# Exercise details:
Output only the entries, exactly as given, without the pictures.

# Data provided:
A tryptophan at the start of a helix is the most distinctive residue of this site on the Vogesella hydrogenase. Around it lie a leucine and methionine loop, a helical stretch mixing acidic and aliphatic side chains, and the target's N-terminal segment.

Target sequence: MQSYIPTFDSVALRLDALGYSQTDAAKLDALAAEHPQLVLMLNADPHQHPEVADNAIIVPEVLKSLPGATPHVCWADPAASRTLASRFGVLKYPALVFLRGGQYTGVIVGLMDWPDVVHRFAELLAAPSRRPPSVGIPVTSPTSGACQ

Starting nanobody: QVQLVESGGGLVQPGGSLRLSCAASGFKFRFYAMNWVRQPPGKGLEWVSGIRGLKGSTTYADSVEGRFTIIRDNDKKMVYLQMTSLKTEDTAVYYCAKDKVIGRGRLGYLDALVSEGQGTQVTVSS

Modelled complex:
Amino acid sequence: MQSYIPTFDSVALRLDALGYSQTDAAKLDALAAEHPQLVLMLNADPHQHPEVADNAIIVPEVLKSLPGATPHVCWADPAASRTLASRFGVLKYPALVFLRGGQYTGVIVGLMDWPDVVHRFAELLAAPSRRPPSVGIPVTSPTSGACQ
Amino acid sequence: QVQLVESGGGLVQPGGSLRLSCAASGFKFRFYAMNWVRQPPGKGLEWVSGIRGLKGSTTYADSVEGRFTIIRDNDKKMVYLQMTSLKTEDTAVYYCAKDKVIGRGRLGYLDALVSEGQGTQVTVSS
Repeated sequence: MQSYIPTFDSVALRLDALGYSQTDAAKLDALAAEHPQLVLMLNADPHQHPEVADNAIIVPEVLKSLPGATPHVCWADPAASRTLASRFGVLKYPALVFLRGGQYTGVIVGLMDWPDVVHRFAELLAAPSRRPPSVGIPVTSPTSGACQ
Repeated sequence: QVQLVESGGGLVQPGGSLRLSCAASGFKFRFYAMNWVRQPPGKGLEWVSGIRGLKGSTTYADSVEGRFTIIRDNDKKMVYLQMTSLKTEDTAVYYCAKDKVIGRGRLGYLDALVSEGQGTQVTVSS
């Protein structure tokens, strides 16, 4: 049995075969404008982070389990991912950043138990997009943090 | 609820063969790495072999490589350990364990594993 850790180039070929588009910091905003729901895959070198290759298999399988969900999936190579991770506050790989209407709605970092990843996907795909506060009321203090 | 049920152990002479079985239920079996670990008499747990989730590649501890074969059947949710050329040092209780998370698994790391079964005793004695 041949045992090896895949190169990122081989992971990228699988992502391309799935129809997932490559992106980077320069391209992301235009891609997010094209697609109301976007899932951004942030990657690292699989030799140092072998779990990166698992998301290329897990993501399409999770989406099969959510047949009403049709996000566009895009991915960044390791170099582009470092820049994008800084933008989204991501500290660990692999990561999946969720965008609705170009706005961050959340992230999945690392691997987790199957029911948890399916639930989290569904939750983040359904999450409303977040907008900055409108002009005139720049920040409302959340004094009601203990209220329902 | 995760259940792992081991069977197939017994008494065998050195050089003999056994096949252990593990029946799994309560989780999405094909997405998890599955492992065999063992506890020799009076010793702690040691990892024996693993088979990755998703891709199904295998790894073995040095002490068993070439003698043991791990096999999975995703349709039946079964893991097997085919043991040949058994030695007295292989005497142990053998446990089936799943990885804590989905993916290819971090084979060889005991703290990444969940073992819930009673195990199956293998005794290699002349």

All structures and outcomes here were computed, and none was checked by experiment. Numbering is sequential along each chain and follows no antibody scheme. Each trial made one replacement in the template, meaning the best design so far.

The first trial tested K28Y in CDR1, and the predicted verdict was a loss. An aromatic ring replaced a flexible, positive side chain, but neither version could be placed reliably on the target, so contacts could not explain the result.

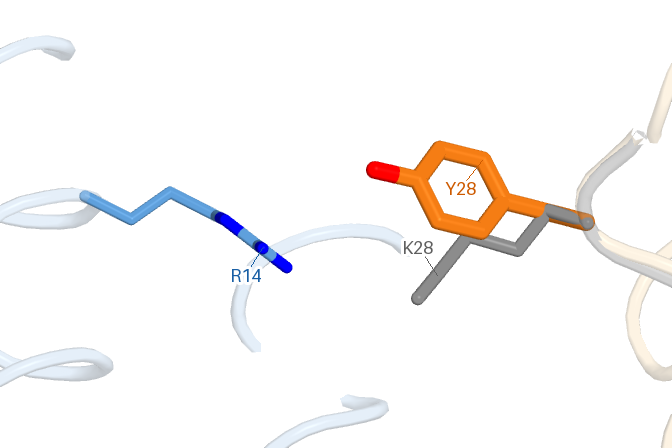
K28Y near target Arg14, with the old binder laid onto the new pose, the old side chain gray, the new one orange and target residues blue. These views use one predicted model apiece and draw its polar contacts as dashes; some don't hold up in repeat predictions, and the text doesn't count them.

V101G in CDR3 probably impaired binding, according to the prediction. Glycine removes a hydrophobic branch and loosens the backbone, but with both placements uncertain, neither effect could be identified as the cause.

# Response to this exercise:
A tryptophan at the start of a helix is the most distinctive residue of this site on the Vogesella hydrogenase. Around it lie a leucine and methionine loop, a helical stretch mixing acidic and aliphatic side chains, and the target's N-terminal segment.

Target sequence: MQSYIPTFDSVALRLDALGYSQTDAAKLDALAAEHPQLVLMLNADPHQHPEVADNAIIVPEVLKSLPGATPHVCWADPAASRTLASRFGVLKYPALVFLRGGQYTGVIVGLMDWPDVVHRFAELLAAPSRRPPSVGIPVTSPTSGACQ

Starting nanobody: QVQLVESGGGLVQPGGSLRLSCAASGFKFRFYAMNWVRQPPGKGLEWVSGIRGLKGSTTYADSVEGRFTIIRDNDKKMVYLQMTSLKTEDTAVYYCAKDKVIGRGRLGYLDALVSEGQGTQVTVSS

Modelled complex:
Amino acid sequence: MQSYIPTFDSVALRLDALGYSQTDAAKLDALAAEHPQLVLMLNADPHQHPEVADNAIIVPEVLKSLPGATPHVCWADPAASRTLASRFGVLKYPALVFLRGGQYTGVIVGLMDWPDVVHRFAELLAAPSRRPPSVGIPVTSPTSGACQ
Amino acid sequence: QVQLVESGGGLVQPGGSLRLSCAASGFKFRFYAMNWVRQPPGKGLEWVSGIRGLKGSTTYADSVEGRFTIIRDNDKKMVYLQMTSLKTEDTAVYYCAKDKVIGRGRLGYLDALVSEGQGTQVTVSS
Repeated sequence: MQSYIPTFDSVALRLDALGYSQTDAAKLDALAAEHPQLVLMLNADPHQHPEVADNAIIVPEVLKSLPGATPHVCWADPAASRTLASRFGVLKYPALVFLRGGQYTGVIVGLMDWPDVVHRFAELLAAPSRRPPSVGIPVTSPTSGACQ
Repeated sequence: QVQLVESGGGLVQPGGSLRLSCAASGFKFRFYAMNWVRQPPGKGLEWVSGIRGLKGSTTYADSVEGRFTIIRDNDKKMVYLQMTSLKTEDTAVYYCAKDKVIGRGRLGYLDALVSEGQGTQVTVSS
């Protein structure tokens, strides 16, 4: 049995075969404008982070389990991912950043138990997009943090 | 609820063969790495072999490589350990364990594993 850790180039070929588009910091905003729901895959070198290759298999399988969900999936190579991770506050790989209407709605970092990843996907795909506060009321203090 | 049920152990002479079985239920079996670990008499747990989730590649501890074969059947949710050329040092209780998370698994790391079964005793004695 041949045992090896895949190169990122081989992971990228699988992502391309799935129809997932490559992106980077320069391209992301235009891609997010094209697609109301976007899932951004942030990657690292699989030799140092072998779990990166698992998301290329897990993501399409999770989406099969959510047949009403049709996000566009895009991915960044390791170099582009470092820049994008800084933008989204991501500290660990692999990561999946969720965008609705170009706005961050959340992230999945690392691997987790199957029911948890399916639930989290569904939750983040359904999450409303977040907008900055409108002009005139720049920040409302959340004094009601203990209220329902 | 995760259940792992081991069977197939017994008494065998050195050089003999056994096949252990593990029946799994309560989780999405094909997405998890599955492992065999063992506890020799009076010793702690040691990892024996693993088979990755998703891709199904295998790894073995040095002490068993070439003698043991791990096999999975995703349709039946079964893991097997085919043991040949058994030695007295292989005497142990053998446990089936799943990885804590989905993916290819971090084979060889005991703290990444969940073992819930009673195990199956293998005794290699002349």

All structures and outcomes here were computed, and none was checked by experiment. Numbering is sequential along each chain and follows no antibody scheme. Each trial made one replacement in the template, meaning the best design so far.

The first trial tested K28Y in CDR1, and the predicted verdict was a loss. An aromatic ring replaced a flexible, positive side chain, but neither version could be placed reliably on the target, so contacts could not explain the result.

K28Y near target Arg14, with the old binder laid onto the new pose, the old side chain gray, the new one orange and target residues blue. These views use one predicted model apiece and draw its polar contacts as dashes; some don't hold up in repeat predictions, and the text doesn't count them.

V101G in CDR3 probably impaired binding, according to the prediction. Glycine removes a hydrophobic branch and loosens the backbone, but with both placements uncertain, neither effect could be identified as the cause.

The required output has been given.